BEGIN SUPPLIED ENTRIES

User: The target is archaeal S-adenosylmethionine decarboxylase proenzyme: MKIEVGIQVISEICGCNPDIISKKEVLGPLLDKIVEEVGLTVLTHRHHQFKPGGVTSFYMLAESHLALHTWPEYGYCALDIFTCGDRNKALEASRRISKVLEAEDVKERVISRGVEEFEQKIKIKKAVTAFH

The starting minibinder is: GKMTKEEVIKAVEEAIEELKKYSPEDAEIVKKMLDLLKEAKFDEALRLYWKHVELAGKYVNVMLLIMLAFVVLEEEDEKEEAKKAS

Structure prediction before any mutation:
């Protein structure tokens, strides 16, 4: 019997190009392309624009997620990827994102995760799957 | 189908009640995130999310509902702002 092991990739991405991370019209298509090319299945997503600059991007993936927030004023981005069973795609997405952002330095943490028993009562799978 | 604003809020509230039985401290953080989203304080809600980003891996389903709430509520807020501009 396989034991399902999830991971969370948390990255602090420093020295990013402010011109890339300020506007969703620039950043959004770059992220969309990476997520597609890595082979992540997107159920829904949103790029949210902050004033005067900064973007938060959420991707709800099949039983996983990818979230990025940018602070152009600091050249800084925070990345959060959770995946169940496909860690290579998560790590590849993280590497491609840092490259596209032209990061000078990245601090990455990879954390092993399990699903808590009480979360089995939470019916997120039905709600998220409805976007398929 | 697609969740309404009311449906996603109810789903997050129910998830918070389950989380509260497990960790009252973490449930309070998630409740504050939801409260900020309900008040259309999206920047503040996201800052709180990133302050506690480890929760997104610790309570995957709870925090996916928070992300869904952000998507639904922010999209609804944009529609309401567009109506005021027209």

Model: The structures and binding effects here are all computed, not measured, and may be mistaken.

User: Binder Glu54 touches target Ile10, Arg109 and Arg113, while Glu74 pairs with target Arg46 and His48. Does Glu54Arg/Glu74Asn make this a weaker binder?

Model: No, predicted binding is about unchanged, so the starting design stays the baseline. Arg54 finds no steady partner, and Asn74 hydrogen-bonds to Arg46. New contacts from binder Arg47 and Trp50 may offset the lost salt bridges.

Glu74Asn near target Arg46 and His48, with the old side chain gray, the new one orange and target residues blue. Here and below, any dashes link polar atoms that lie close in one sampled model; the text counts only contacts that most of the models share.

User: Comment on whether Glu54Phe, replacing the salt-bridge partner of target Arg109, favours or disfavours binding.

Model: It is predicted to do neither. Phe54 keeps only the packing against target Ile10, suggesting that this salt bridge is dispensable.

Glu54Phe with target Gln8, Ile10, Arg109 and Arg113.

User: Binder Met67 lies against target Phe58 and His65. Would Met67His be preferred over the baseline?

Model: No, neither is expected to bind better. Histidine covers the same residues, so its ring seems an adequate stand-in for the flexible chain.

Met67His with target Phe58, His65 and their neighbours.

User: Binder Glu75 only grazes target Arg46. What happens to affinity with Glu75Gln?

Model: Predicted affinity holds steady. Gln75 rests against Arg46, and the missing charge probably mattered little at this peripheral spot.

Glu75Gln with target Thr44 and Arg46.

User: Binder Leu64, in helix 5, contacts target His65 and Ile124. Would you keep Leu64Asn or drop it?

END SUPPLIED ENTRIES

> [YOUR ASSIGNMENT]:
Answer with the number alone: how many lines in the records include the word "that"?

> [RESULT FOR THIS TASK]:
2